Любовь всего семейства и в особенности пылкая привязанность дочери еще и потому делали честь их благородству, что Джейн как красотой, так и способностями определенно превосходила мисс Кемпбелл. Молодая девица не могла не видеть, что природа наградила ее подругу лучшей внешностью, как и родители не могли не замечать ее умственного превосходства. И тем не менее, это не помешало им дожить в нерушимом согласии до самой свадьбы мисс Кемпбелл, которая — по прихоти судьбы, большой любительницы подшутить над матримониальными чаяниями, наделяя привлекательностью среднее в обход превосходного, — чуть ли не с первой встречи покорила сердце богатого и приятного молодого человека по имени Диксон, с каковым и сочеталась браком, благополучно и счастливо, меж тем как Джейн Фэрфакс предстояло в поте лица зарабатывать свой хлеб.
Событие это произошло совсем недавно — так недавно, что менее удачливая из двух подруг не успела еще предпринять никаких шагов, ведущих на трудовое поприще, хоть и достигла уже возраста, который назначила себе для этого. Она давно решила, что начнет трудиться в двадцать один год. С послушническою стойкостью назначила себе в двадцать один год принести себя в жертву, навсегда отречься от мирских радостей, от общения, питающего ум, отринуть душевный покой и надежду и со смирением исполнять наложенную на себя епитимью.

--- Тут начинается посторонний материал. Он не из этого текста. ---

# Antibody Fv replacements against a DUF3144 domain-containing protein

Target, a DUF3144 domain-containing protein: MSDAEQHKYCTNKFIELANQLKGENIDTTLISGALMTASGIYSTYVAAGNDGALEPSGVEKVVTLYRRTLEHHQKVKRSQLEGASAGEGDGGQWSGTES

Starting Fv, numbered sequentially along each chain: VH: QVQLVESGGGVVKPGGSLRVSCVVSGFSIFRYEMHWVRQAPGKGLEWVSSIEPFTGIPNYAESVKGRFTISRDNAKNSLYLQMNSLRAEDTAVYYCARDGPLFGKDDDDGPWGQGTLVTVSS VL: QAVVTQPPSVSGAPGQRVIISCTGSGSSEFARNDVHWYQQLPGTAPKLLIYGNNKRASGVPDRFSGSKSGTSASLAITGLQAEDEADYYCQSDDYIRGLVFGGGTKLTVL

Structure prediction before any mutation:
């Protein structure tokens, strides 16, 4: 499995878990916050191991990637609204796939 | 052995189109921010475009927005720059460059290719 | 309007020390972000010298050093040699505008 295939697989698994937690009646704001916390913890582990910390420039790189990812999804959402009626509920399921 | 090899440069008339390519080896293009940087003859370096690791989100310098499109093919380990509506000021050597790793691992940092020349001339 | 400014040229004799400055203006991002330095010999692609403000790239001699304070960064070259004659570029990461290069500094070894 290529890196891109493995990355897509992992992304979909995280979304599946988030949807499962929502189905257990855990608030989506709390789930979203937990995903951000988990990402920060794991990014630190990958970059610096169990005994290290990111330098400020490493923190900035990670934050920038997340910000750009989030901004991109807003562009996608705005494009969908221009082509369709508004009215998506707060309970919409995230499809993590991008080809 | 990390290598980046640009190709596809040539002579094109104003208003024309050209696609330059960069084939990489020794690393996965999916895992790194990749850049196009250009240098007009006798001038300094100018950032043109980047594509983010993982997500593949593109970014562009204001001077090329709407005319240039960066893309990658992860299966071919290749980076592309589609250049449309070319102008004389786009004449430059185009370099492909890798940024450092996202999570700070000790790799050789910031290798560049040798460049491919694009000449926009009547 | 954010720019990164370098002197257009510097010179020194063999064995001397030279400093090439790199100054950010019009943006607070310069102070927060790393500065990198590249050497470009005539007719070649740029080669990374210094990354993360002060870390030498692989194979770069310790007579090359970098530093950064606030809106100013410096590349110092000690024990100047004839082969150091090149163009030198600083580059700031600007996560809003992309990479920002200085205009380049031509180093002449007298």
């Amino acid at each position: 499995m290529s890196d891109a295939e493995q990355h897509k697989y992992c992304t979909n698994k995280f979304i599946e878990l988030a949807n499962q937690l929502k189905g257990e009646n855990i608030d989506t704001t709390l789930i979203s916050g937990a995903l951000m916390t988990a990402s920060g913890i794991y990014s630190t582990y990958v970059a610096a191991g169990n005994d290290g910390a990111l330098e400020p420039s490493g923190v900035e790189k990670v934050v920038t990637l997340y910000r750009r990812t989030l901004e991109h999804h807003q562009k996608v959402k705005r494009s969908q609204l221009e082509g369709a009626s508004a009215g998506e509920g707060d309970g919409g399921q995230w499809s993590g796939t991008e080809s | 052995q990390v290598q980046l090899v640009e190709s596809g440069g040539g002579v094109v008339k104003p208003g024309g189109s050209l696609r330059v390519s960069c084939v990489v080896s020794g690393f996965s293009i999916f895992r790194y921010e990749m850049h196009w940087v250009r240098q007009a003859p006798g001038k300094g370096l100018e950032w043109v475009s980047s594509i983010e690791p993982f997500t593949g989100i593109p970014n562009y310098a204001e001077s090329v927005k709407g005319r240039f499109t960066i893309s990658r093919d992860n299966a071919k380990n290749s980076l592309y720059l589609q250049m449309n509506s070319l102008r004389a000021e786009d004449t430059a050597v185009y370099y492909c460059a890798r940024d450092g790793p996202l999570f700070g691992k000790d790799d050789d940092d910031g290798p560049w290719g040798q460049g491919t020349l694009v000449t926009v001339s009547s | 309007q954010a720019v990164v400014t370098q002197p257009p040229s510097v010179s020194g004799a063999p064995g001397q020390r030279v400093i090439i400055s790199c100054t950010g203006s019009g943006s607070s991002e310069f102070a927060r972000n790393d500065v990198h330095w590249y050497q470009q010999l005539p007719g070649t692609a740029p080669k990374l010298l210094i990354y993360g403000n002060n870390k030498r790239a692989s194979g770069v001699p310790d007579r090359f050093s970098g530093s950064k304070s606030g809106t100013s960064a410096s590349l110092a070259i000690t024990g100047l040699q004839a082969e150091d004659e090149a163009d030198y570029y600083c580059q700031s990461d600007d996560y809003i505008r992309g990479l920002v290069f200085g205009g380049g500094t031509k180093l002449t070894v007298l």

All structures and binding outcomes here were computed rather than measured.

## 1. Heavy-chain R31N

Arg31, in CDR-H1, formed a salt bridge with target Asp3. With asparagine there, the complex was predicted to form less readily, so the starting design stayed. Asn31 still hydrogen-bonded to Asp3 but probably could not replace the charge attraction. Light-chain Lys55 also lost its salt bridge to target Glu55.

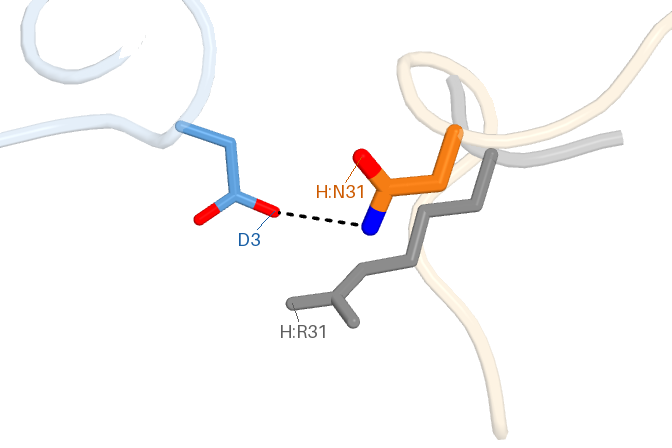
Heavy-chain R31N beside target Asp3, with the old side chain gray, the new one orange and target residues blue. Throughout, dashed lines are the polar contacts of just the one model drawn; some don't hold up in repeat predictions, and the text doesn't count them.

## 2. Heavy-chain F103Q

Здравый смысл подсказывал Кемпбеллам не противиться такому решению, как ни восставали против него их чувства. Покуда они были живы, ей не было необходимости надрываться, их дом мог по-прежнему служить ей домом; ради себя они предпочли бы не отпускать ее, но понимали, что это эгоизм — чем раньше случится неизбежное, тем лучше. Теперь, может быть, им стало казаться, что разумнее и добрее было бы в свое время не соблазняться отсрочкой — пусть бы она вообще не вкусила сладость довольства и праздности, если должна от них отказаться. А любовь все равно рада была ухватиться за любой удобный предлог оттянуть горькую минуту. С самой свадьбы их дочери Джейн не переставала прихварывать, и ей, покамест ее здоровье не окрепнет окончательно, сочли должным запретить приниматься за обязанности, никоим образом не совместимые с надломленным здоровьем и душевною неустойчивостью, а напротив, даже при самых благоприятных обстоятельствах требующие для мало-мальски сносного их отправления нечеловеческих сил, как телесных, так и духовных.